▶ [Task prompt]
For every record here, output an exact copy.

Stored dataset items:
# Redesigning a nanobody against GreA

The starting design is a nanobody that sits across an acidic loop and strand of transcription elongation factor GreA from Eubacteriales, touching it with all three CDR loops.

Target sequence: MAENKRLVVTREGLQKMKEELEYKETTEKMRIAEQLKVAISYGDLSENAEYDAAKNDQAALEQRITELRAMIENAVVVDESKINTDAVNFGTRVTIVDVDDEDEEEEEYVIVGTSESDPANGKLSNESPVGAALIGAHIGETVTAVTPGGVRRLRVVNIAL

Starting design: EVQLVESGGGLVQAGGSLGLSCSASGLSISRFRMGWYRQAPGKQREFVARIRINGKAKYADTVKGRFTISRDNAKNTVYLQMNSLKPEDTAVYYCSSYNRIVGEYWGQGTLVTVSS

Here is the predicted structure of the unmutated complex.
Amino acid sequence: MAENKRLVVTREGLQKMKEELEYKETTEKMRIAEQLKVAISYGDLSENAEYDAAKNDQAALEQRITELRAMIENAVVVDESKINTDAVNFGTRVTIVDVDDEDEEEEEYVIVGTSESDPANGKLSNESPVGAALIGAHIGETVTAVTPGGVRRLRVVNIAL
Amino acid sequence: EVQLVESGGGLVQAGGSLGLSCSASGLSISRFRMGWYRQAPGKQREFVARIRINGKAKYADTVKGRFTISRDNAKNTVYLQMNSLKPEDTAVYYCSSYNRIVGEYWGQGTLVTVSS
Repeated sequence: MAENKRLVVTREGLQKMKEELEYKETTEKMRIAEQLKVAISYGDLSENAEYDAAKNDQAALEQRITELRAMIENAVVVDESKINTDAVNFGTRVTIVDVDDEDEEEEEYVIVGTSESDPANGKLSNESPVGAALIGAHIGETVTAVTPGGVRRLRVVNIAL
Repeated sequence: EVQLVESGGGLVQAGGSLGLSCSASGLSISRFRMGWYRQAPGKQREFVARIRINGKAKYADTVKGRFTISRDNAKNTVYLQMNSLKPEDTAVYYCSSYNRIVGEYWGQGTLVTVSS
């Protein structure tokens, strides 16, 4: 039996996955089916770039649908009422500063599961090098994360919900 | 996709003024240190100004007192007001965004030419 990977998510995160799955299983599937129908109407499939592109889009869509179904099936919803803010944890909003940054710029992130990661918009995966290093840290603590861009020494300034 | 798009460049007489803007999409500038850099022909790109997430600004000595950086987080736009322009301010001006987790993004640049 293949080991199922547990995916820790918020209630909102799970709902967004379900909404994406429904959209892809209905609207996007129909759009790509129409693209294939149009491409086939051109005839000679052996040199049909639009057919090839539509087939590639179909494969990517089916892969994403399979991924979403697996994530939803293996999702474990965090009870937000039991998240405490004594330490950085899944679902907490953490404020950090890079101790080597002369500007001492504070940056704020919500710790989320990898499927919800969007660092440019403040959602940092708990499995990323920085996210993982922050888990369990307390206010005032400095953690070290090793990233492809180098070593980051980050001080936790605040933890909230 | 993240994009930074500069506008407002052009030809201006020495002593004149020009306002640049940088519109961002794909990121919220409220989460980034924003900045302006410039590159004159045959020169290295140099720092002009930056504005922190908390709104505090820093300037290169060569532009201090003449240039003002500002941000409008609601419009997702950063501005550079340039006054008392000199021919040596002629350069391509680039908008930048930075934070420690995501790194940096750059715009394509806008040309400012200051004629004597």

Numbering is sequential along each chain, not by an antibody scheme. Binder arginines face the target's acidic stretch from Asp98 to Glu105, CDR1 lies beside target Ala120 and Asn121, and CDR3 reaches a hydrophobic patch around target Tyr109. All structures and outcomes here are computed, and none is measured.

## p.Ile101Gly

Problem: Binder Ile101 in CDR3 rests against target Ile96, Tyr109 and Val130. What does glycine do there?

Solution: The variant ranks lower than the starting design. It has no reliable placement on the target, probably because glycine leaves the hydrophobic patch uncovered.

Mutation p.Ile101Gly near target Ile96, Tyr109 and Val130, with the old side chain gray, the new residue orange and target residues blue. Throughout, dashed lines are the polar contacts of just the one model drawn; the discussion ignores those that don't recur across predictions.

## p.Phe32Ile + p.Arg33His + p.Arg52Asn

▶ [Reply]
# Redesigning a nanobody against GreA

The starting design is a nanobody that sits across an acidic loop and strand of transcription elongation factor GreA from Eubacteriales, touching it with all three CDR loops.

Target sequence: MAENKRLVVTREGLQKMKEELEYKETTEKMRIAEQLKVAISYGDLSENAEYDAAKNDQAALEQRITELRAMIENAVVVDESKINTDAVNFGTRVTIVDVDDEDEEEEEYVIVGTSESDPANGKLSNESPVGAALIGAHIGETVTAVTPGGVRRLRVVNIAL

Starting design: EVQLVESGGGLVQAGGSLGLSCSASGLSISRFRMGWYRQAPGKQREFVARIRINGKAKYADTVKGRFTISRDNAKNTVYLQMNSLKPEDTAVYYCSSYNRIVGEYWGQGTLVTVSS

Here is the predicted structure of the unmutated complex.
Amino acid sequence: MAENKRLVVTREGLQKMKEELEYKETTEKMRIAEQLKVAISYGDLSENAEYDAAKNDQAALEQRITELRAMIENAVVVDESKINTDAVNFGTRVTIVDVDDEDEEEEEYVIVGTSESDPANGKLSNESPVGAALIGAHIGETVTAVTPGGVRRLRVVNIAL
Amino acid sequence: EVQLVESGGGLVQAGGSLGLSCSASGLSISRFRMGWYRQAPGKQREFVARIRINGKAKYADTVKGRFTISRDNAKNTVYLQMNSLKPEDTAVYYCSSYNRIVGEYWGQGTLVTVSS
Repeated sequence: MAENKRLVVTREGLQKMKEELEYKETTEKMRIAEQLKVAISYGDLSENAEYDAAKNDQAALEQRITELRAMIENAVVVDESKINTDAVNFGTRVTIVDVDDEDEEEEEYVIVGTSESDPANGKLSNESPVGAALIGAHIGETVTAVTPGGVRRLRVVNIAL
Repeated sequence: EVQLVESGGGLVQAGGSLGLSCSASGLSISRFRMGWYRQAPGKQREFVARIRINGKAKYADTVKGRFTISRDNAKNTVYLQMNSLKPEDTAVYYCSSYNRIVGEYWGQGTLVTVSS
């Protein structure tokens, strides 16, 4: 039996996955089916770039649908009422500063599961090098994360919900 | 996709003024240190100004007192007001965004030419 990977998510995160799955299983599937129908109407499939592109889009869509179904099936919803803010944890909003940054710029992130990661918009995966290093840290603590861009020494300034 | 798009460049007489803007999409500038850099022909790109997430600004000595950086987080736009322009301010001006987790993004640049 293949080991199922547990995916820790918020209630909102799970709902967004379900909404994406429904959209892809209905609207996007129909759009790509129409693209294939149009491409086939051109005839000679052996040199049909639009057919090839539509087939590639179909494969990517089916892969994403399979991924979403697996994530939803293996999702474990965090009870937000039991998240405490004594330490950085899944679902907490953490404020950090890079101790080597002369500007001492504070940056704020919500710790989320990898499927919800969007660092440019403040959602940092708990499995990323920085996210993982922050888990369990307390206010005032400095953690070290090793990233492809180098070593980051980050001080936790605040933890909230 | 993240994009930074500069506008407002052009030809201006020495002593004149020009306002640049940088519109961002794909990121919220409220989460980034924003900045302006410039590159004159045959020169290295140099720092002009930056504005922190908390709104505090820093300037290169060569532009201090003449240039003002500002941000409008609601419009997702950063501005550079340039006054008392000199021919040596002629350069391509680039908008930048930075934070420690995501790194940096750059715009394509806008040309400012200051004629004597």

Numbering is sequential along each chain, not by an antibody scheme. Binder arginines face the target's acidic stretch from Asp98 to Glu105, CDR1 lies beside target Ala120 and Asn121, and CDR3 reaches a hydrophobic patch around target Tyr109. All structures and outcomes here are computed, and none is measured.

## p.Ile101Gly

Problem: Binder Ile101 in CDR3 rests against target Ile96, Tyr109 and Val130. What does glycine do there?

Solution: The variant ranks lower than the starting design. It has no reliable placement on the target, probably because glycine leaves the hydrophobic patch uncovered.

Mutation p.Ile101Gly near target Ile96, Tyr109 and Val130, with the old side chain gray, the new residue orange and target residues blue. Throughout, dashed lines are the polar contacts of just the one model drawn; the discussion ignores those that don't recur across predictions.

## p.Phe32Ile + p.Arg33His + p.Arg52Asn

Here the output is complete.